> **EXERCISE AIM**
The answer must be an exact reproduction of the lines from the start of the records below through the line containing "Folding the sequences", and nothing more.

> **LISTED ENTRIES**
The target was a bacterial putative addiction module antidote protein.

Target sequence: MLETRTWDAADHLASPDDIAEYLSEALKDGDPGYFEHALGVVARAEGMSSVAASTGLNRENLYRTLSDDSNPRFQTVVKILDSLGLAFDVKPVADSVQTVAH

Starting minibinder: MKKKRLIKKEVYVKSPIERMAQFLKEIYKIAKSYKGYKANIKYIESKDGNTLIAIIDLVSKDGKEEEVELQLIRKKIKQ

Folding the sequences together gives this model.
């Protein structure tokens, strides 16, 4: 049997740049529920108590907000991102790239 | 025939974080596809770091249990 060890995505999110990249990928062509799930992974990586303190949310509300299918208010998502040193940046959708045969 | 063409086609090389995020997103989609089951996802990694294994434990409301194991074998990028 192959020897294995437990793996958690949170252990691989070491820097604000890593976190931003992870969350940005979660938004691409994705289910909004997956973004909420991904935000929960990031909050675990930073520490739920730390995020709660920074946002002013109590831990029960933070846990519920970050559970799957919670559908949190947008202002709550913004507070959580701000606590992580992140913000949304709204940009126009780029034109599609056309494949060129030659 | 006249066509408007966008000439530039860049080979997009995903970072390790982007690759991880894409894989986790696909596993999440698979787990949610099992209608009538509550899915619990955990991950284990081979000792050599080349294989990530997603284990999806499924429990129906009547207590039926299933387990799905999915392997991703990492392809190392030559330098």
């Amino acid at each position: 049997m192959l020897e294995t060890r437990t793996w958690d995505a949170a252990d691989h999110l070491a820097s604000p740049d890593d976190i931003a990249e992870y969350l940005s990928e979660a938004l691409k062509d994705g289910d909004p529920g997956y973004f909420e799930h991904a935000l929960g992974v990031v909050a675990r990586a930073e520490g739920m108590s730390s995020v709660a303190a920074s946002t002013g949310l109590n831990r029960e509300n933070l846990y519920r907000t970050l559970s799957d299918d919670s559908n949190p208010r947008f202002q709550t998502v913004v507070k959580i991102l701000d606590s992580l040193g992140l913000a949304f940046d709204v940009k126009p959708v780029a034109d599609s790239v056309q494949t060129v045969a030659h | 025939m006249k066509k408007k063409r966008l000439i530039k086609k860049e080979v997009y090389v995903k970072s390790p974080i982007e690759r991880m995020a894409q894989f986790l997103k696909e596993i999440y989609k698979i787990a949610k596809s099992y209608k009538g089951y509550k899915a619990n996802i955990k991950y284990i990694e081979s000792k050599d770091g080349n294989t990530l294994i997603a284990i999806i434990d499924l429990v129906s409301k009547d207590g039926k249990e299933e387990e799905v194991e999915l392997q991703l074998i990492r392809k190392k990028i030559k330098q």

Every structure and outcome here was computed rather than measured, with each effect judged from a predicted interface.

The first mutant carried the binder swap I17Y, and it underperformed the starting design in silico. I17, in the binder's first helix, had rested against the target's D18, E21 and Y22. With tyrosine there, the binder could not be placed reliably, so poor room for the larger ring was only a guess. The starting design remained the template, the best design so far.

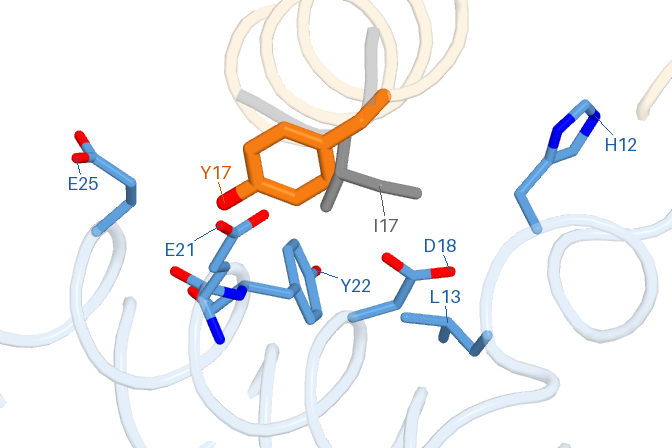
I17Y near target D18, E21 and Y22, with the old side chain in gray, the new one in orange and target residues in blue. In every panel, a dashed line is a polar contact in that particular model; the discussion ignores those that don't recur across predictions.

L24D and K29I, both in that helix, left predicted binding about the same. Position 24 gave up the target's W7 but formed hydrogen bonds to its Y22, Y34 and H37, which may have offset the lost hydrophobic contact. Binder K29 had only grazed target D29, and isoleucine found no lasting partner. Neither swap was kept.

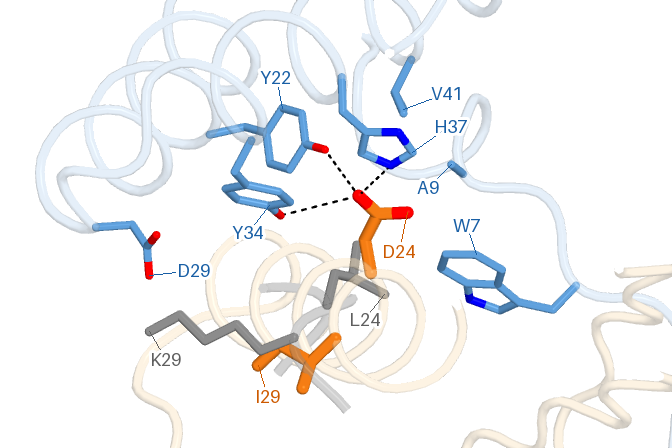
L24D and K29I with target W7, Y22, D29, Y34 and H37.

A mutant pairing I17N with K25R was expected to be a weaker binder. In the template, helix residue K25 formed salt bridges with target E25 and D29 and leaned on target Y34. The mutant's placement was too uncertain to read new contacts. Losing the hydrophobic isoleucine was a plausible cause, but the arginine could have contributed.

> **RESPONSE**
The target was a bacterial putative addiction module antidote protein.

Target sequence: MLETRTWDAADHLASPDDIAEYLSEALKDGDPGYFEHALGVVARAEGMSSVAASTGLNRENLYRTLSDDSNPRFQTVVKILDSLGLAFDVKPVADSVQTVAH

Starting minibinder: MKKKRLIKKEVYVKSPIERMAQFLKEIYKIAKSYKGYKANIKYIESKDGNTLIAIIDLVSKDGKEEEVELQLIRKKIKQ

Folding the sequences together gives this model.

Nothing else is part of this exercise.